An important class of medications known as fibrates is an important source of treatment for mixed dyslipidemia. Overall, this is a well-tolerated class; it is rarely associated with multiple security problems.

Fibrates most likely reversibly increase homocysteine ​​and creatinine through a process arbitrated by peroxisome proliferator-activated receptor alpha, with an increased risk of renal failure in clinical trials.

Fibrite-statin therapy can stimulate reductions in TG and LDL-C and at the same time increases in HDL-C.

Fibrates are associated with a slightly increased risk (<1.0%) of venous thrombosis, cholelithiasis, and myopathy.

Fibrates are also associated with increased non-cardiovascular mortality in clinical trials. The combination of statins and gemfibrozil is generally avoided.

Mixed therapy with statins and niacin is considered useful in cases of residual cardiovascular risk.

Statins are most commonly added to niacin in patients with combined hyperlipidemia, especially if lipoproteins are high or HDL is low.

Although there has been a 30% reduction in CHD events, as shown in one study, the combined treatment of statins and niacin has resulted in a 75% reduction.

For some people, dietary and lifestyle changes may be enough to bring their cholesterol levels into a healthy range. Other people may need more help.

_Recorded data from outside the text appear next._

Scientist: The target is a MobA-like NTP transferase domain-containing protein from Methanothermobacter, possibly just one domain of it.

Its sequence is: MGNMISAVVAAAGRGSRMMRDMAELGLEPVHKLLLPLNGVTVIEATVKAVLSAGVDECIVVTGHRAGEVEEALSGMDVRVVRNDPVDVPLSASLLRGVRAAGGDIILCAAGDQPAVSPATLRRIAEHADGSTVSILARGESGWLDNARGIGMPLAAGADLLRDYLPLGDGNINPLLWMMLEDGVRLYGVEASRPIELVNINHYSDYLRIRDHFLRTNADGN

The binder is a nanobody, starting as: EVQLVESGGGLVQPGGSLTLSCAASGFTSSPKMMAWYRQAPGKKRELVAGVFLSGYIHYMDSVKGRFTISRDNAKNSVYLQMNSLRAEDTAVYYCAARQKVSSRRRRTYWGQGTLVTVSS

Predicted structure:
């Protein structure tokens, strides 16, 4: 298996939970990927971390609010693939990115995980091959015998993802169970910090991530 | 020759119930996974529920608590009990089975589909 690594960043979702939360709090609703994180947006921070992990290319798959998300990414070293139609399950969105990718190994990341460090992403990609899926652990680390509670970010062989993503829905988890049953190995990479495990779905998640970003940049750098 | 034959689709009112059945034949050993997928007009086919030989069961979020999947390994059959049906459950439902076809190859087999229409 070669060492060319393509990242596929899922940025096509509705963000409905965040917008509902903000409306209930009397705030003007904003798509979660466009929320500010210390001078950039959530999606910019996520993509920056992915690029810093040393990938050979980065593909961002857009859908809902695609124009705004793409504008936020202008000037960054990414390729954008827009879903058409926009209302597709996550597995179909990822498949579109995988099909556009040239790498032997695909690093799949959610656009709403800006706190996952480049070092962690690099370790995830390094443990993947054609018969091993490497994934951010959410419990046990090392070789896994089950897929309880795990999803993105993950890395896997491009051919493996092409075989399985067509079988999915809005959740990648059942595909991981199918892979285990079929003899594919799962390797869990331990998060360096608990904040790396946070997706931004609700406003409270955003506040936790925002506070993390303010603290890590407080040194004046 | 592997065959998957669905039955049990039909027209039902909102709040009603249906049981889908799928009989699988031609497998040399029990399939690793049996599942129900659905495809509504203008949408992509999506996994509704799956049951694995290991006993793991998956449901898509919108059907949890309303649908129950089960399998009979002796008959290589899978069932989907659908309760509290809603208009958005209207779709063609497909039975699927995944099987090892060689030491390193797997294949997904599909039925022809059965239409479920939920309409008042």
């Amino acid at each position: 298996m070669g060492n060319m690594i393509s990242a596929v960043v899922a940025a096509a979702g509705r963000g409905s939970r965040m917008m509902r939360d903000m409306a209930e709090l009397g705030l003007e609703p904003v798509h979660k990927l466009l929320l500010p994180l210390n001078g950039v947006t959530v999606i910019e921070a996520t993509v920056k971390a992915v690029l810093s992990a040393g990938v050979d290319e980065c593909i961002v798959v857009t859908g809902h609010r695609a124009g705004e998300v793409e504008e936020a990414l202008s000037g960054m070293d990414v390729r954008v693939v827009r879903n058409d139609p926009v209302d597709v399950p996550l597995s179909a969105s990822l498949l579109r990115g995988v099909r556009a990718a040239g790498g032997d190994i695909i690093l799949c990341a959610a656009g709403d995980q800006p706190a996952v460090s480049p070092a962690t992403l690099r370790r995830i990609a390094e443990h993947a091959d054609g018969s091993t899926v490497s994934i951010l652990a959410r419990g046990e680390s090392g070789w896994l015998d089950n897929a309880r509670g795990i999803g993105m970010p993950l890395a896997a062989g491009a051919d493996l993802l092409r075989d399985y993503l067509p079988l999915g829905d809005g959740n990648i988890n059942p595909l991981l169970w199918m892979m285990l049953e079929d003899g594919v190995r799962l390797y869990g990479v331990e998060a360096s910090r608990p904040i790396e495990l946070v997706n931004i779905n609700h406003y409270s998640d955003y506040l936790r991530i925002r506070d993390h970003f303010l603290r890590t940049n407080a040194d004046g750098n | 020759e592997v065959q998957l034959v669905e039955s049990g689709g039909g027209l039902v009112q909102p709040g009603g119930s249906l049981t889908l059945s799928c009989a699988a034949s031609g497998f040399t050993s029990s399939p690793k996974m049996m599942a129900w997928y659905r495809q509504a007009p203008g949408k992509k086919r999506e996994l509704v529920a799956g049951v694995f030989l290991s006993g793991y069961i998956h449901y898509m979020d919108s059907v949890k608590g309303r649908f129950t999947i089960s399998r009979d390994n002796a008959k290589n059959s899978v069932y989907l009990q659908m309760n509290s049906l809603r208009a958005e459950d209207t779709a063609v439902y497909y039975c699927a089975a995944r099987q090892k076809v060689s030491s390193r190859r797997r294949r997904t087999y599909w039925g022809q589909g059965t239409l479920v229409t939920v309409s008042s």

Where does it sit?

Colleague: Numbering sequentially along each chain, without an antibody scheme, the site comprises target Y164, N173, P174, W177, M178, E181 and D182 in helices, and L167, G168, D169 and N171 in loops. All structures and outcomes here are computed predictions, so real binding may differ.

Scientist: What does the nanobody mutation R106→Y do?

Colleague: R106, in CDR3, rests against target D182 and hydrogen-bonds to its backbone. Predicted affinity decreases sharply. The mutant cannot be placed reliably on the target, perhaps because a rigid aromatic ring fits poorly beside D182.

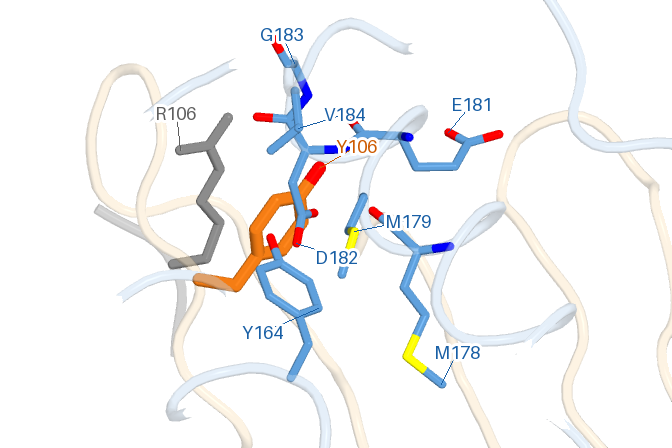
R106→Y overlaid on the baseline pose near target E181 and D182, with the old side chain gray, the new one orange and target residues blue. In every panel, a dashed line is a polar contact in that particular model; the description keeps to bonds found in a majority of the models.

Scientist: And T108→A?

Nicotinic acid also affects how your liver makes fat. It lowers your LDL cholesterol and triglycerides and increases your HDL cholesterol. Fibrates are another type of medicine that works on your liver. They lower triglycerides and can increase HDL, but they are not as good at lowering your LDL.

Lifestyle

Lifestyle changes that can lower your cholesterol include a healthy diet, weight loss, and exercise.

Important tips:

  • Choose foods low in trans fat.
  • Eat more foods rich in fiber, such as oatmeal, apples, bananas, pears, prunes.
  • Eat fish twice a week
  • Limit your alcohol, too. That means no more than one drink a day if you are a woman or two if you are a man.
  • Improve your exercise habits. Aim for about 30 minutes of moderate intensity activity, such as brisk walking, most days of the week. You don’t have to do it all at once. Even 10-15 minutes at a time can make a difference.